К вечеру, когда солнце приблизится к горизонту, звуки становятся слышнее, особенно над рекой. Где-нибудь далеко тюкнет человек топором по бревнышку - видно, как блеснет лезвие, - пройдет одна-две секунды, и отчетливый, будто умытый, такой чистый, послышится звук удара. Говорят, это к дождю.
На заводе, в дальнем углу биржи, складывали доски. Можно было не глядя определить их ширину. Одни ложились в штабель, издавая смачный, чавкающий звук, - тесины широкие, тонкие; другие дребезжали, подпрыгивали - дебелые плахи, бруски. Как будто вовсе рядом повизгивали вагонетки, на которых подвозили нераспиленные бревна к раме. Громыхала, разматываясь, цепь на лебедке.
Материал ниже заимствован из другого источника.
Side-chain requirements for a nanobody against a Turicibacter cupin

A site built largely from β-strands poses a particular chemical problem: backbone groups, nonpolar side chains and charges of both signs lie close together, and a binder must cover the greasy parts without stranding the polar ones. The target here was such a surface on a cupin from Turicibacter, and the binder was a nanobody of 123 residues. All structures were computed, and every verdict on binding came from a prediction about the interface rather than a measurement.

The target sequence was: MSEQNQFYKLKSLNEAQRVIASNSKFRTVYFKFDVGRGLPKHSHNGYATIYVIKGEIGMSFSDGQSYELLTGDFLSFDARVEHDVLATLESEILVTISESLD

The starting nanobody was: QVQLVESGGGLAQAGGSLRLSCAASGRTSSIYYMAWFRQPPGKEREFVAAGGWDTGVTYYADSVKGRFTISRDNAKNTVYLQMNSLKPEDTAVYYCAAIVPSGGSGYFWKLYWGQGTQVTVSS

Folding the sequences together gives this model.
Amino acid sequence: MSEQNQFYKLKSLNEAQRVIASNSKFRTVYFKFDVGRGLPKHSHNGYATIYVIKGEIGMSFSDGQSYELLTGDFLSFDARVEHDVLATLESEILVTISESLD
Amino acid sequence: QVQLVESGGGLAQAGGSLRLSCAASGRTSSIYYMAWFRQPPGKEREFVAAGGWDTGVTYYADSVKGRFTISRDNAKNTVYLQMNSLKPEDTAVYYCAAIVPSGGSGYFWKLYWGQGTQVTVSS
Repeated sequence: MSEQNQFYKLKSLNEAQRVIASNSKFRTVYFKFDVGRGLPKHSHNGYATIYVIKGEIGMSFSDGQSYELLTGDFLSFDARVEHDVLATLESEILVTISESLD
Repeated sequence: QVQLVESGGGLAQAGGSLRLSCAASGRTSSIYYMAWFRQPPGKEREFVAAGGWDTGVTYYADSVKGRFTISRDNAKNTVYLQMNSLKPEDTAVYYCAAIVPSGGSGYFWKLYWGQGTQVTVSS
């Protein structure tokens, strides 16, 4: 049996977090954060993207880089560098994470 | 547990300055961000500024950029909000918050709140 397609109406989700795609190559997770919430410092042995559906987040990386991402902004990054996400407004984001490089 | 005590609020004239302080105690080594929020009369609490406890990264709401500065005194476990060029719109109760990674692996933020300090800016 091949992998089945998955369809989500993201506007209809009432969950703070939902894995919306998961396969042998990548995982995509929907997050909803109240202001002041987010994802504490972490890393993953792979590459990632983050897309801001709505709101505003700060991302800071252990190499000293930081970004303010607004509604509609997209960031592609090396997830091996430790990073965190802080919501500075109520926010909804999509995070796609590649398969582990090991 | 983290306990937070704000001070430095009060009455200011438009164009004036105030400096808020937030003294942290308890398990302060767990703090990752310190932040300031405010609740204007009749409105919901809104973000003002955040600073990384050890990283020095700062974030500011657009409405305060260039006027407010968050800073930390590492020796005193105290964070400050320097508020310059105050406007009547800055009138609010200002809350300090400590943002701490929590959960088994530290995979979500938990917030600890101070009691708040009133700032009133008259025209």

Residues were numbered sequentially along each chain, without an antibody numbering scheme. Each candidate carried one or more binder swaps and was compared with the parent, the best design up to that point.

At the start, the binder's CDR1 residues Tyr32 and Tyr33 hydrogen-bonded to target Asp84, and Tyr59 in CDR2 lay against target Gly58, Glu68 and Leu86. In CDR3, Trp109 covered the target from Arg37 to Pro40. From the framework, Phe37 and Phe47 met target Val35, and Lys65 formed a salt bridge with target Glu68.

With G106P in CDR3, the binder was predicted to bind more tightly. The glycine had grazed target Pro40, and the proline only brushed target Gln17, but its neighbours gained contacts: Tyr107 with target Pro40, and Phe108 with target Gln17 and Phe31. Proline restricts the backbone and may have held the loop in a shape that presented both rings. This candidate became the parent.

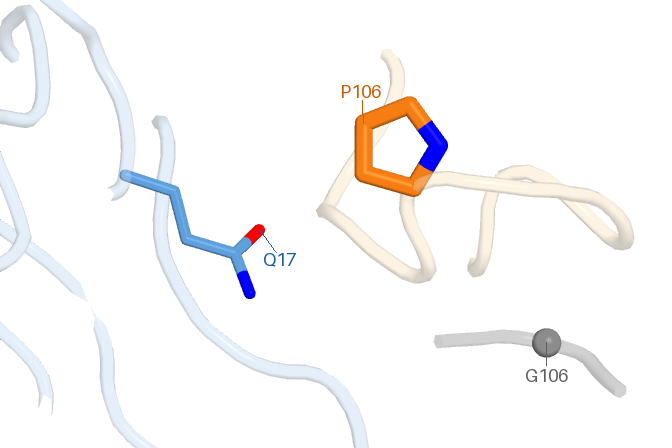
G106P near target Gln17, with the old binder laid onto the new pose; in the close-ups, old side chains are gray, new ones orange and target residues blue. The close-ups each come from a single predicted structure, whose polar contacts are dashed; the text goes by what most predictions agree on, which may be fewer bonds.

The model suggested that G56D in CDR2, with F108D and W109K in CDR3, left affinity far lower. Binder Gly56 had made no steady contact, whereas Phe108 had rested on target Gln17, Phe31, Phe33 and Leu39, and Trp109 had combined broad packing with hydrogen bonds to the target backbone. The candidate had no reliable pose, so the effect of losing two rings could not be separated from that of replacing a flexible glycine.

Мое внимание привлекла стайка рыбешек. В окне между плотов они смело разгуливали взад и вперед, спинками почти касаясь поверхности воды. Иногда они, повиливая хвостами, опускались вниз и совсем скрывались из виду. Потом появлялись вновь и, завидев упавшую на воду букашку, толпой бросались за ней.
Увлеченный своими наблюдениями, я забыл о Катюше. А когда оглянулся, на берегу ее не было видно.
- Катя! Катя! - позвал я.
Она откликнулась где-то в березнике.
- Ты куда ушла?
- Гри-бы собира-ю-у… Иди помо-га-ать…
Березничек был невысокий, немного выше человеческого роста, но очень густой. Трава в нем тоже была густая. Я долго ходил, пробираясь сквозь плотные заросли, но не мог найти ни грибов, ни Катюши. Я аукнул, она, лукавая, не отозвалась. А тут опять напала мошкара…
Наконец я заметил обабок величиной чуть ли не с чайное блюдце. Однако стоило мне дернуть его за корешок, как шляпка упала на землю - настолько он оказался дряхлым и червивым. Это меня обозлило.